You and I both know Russia has so much weapons grade plutonium that it has been selling it in one form or another, by agreement, to the Americans for years.

Russia mines its own uranium for weapons purposes, no matter what the Australian Left hopes. This is the widely recognised mine your own weapons grade principle - no matter what the civilian market is doing.

In any case Russia also has alternative suppliers of uranium, like Kazakhstan on its border.
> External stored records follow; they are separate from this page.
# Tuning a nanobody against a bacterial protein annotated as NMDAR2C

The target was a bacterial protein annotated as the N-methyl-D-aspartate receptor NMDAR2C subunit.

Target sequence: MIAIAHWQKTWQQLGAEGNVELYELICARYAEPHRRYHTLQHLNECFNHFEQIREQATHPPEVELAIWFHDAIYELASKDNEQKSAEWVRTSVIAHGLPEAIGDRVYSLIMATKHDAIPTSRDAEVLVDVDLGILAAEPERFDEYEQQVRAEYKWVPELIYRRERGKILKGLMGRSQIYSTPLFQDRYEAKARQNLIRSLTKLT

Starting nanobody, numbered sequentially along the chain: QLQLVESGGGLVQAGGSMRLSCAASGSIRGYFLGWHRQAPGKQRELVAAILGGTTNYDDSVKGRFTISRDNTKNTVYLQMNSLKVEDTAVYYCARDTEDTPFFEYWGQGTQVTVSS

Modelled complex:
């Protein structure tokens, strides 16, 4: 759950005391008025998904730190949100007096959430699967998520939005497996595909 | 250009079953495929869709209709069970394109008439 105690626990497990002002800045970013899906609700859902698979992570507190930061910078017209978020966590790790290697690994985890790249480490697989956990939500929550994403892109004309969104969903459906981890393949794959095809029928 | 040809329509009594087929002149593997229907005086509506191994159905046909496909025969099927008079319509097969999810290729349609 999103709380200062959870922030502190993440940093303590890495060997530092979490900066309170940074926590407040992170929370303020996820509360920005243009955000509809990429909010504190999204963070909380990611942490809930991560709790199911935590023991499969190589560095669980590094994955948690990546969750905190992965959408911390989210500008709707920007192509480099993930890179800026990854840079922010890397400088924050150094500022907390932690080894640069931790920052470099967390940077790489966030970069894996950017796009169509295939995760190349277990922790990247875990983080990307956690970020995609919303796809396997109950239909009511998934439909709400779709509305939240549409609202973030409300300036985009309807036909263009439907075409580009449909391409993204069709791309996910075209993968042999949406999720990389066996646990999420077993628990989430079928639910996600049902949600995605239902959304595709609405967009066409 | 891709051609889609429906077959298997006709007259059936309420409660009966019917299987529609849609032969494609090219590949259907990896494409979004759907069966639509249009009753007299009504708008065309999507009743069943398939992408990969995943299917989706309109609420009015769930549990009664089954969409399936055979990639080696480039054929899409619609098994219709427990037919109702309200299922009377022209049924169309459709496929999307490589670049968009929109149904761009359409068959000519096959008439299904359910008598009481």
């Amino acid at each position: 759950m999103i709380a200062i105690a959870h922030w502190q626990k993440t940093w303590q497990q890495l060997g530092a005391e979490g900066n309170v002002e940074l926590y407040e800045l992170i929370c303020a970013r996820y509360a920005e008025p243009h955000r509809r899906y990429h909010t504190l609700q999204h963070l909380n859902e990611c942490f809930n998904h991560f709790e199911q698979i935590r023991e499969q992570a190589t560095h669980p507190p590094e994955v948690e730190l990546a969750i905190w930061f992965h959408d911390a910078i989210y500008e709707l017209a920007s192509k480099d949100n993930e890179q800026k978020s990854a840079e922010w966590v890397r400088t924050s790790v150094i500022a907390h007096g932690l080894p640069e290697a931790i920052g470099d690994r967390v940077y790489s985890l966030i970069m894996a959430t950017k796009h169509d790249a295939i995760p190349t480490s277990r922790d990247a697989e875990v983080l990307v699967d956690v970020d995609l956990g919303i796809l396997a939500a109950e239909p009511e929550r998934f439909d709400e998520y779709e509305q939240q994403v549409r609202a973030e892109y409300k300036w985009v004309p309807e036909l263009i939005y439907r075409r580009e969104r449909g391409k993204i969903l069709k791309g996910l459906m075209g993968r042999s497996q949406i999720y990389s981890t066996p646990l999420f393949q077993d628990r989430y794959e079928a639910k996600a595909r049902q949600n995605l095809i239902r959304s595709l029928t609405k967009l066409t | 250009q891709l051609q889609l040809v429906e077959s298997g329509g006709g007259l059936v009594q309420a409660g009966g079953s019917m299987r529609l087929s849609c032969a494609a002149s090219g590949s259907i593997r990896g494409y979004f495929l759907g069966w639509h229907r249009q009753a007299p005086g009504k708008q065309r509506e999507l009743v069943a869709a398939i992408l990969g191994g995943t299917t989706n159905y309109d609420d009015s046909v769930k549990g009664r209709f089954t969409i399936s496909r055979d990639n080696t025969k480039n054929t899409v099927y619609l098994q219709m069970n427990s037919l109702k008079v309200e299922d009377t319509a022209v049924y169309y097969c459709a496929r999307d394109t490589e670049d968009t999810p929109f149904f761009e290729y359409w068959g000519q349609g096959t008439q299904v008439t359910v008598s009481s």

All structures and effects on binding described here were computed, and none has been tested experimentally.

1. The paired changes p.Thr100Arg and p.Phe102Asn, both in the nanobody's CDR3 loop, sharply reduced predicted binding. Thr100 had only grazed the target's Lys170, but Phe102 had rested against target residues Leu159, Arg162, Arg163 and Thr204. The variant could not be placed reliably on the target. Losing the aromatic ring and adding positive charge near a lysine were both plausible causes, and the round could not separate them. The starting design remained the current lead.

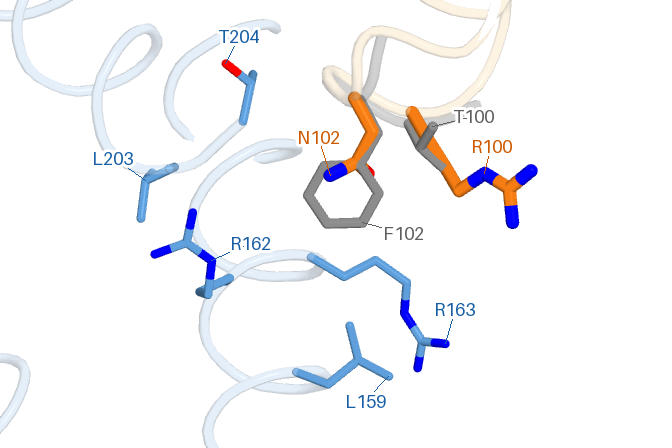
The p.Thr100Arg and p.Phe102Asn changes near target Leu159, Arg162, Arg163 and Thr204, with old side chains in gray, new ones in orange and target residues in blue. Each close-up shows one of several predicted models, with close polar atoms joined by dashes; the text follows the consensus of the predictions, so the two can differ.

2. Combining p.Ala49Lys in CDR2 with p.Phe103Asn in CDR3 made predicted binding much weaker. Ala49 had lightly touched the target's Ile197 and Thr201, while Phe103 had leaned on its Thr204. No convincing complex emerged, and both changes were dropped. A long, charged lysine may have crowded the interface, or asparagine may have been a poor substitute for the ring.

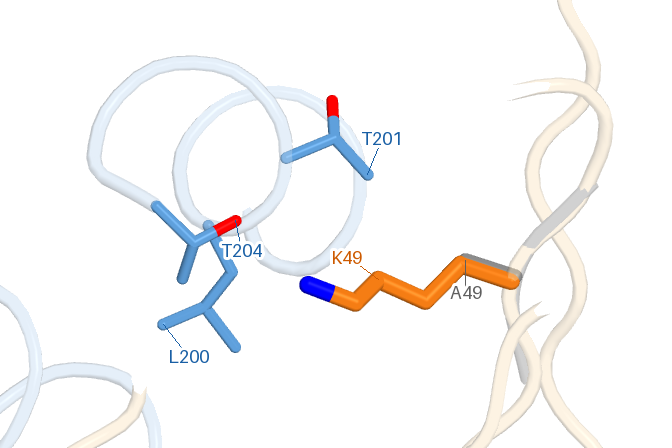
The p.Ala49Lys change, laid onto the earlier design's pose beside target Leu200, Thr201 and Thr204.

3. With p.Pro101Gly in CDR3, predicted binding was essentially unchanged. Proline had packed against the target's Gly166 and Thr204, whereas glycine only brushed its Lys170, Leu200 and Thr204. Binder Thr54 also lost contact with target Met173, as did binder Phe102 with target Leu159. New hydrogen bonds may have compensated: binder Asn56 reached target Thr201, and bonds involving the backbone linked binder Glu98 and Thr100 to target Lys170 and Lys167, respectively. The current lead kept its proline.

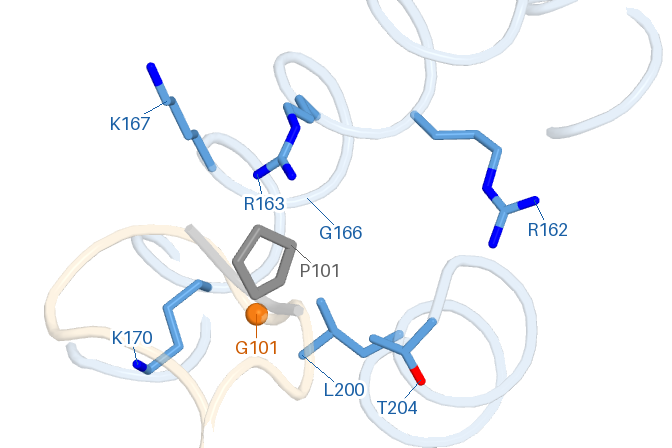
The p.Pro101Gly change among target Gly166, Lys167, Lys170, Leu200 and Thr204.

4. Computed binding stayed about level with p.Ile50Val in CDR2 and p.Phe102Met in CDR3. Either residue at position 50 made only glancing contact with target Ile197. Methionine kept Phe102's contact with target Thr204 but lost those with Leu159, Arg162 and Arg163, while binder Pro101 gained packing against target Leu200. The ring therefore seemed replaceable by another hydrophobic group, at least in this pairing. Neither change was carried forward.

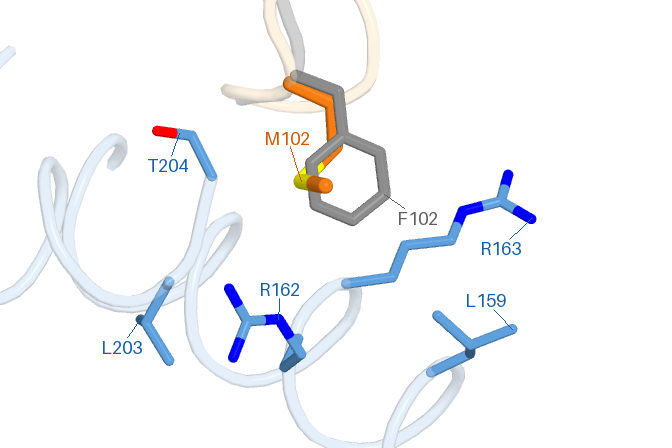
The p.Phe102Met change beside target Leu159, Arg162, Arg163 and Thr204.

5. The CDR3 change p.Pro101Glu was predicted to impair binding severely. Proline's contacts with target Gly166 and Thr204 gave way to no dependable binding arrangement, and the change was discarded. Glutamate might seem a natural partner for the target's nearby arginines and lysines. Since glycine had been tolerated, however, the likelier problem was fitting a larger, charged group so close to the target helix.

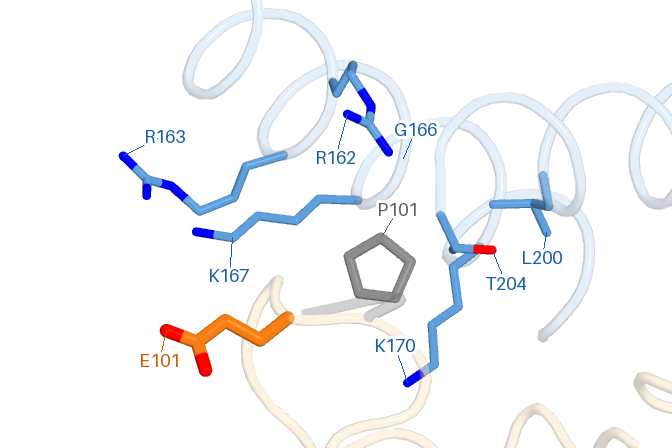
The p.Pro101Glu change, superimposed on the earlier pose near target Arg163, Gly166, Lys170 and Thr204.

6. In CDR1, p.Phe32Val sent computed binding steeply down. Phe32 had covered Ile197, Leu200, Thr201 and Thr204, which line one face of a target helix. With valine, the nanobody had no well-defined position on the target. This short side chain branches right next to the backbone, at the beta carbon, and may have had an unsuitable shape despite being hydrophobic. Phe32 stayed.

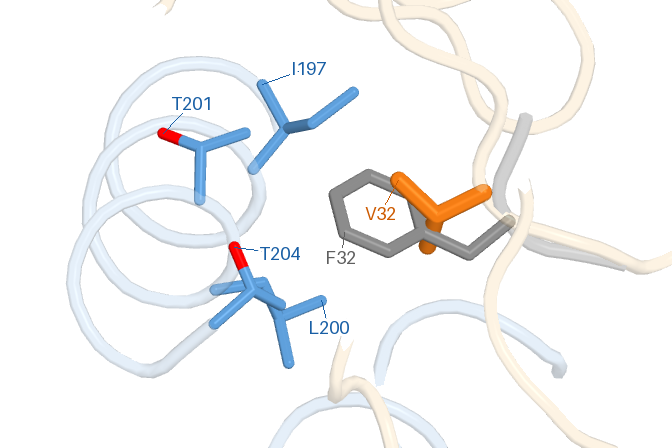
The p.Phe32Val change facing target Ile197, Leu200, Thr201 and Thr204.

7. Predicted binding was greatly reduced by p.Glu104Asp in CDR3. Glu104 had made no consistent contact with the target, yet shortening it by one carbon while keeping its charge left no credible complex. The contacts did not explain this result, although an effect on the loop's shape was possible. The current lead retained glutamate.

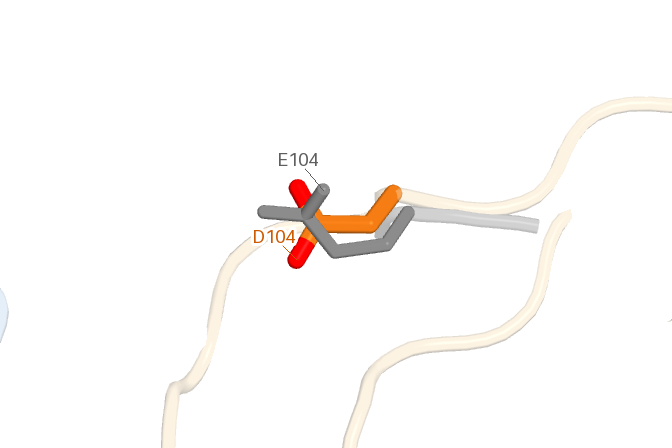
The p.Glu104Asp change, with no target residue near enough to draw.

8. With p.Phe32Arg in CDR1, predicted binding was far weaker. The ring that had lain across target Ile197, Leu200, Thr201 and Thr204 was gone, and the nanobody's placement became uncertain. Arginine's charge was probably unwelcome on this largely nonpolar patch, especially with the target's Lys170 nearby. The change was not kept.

An Australian uranium ban has no effect on weapons.

The point is any uranium export to Russia for reactor purposes will not alter the unsafeguardable weapons cycle of Russian mined uranium going into unsafeguarded (closely protected) Russian reactors (next to reprocesses etc) all specifically built for plutonium production then eventually to weapons configuration.

The price effect of Australia banning uranium to Russia, like our uranium ban for Indian civilian reactors, only makes both countries turn to releatively cheaper greenhouse gas (ofter coal) power stations instead. Hence uranium bans add to the world greenhouse gas problem.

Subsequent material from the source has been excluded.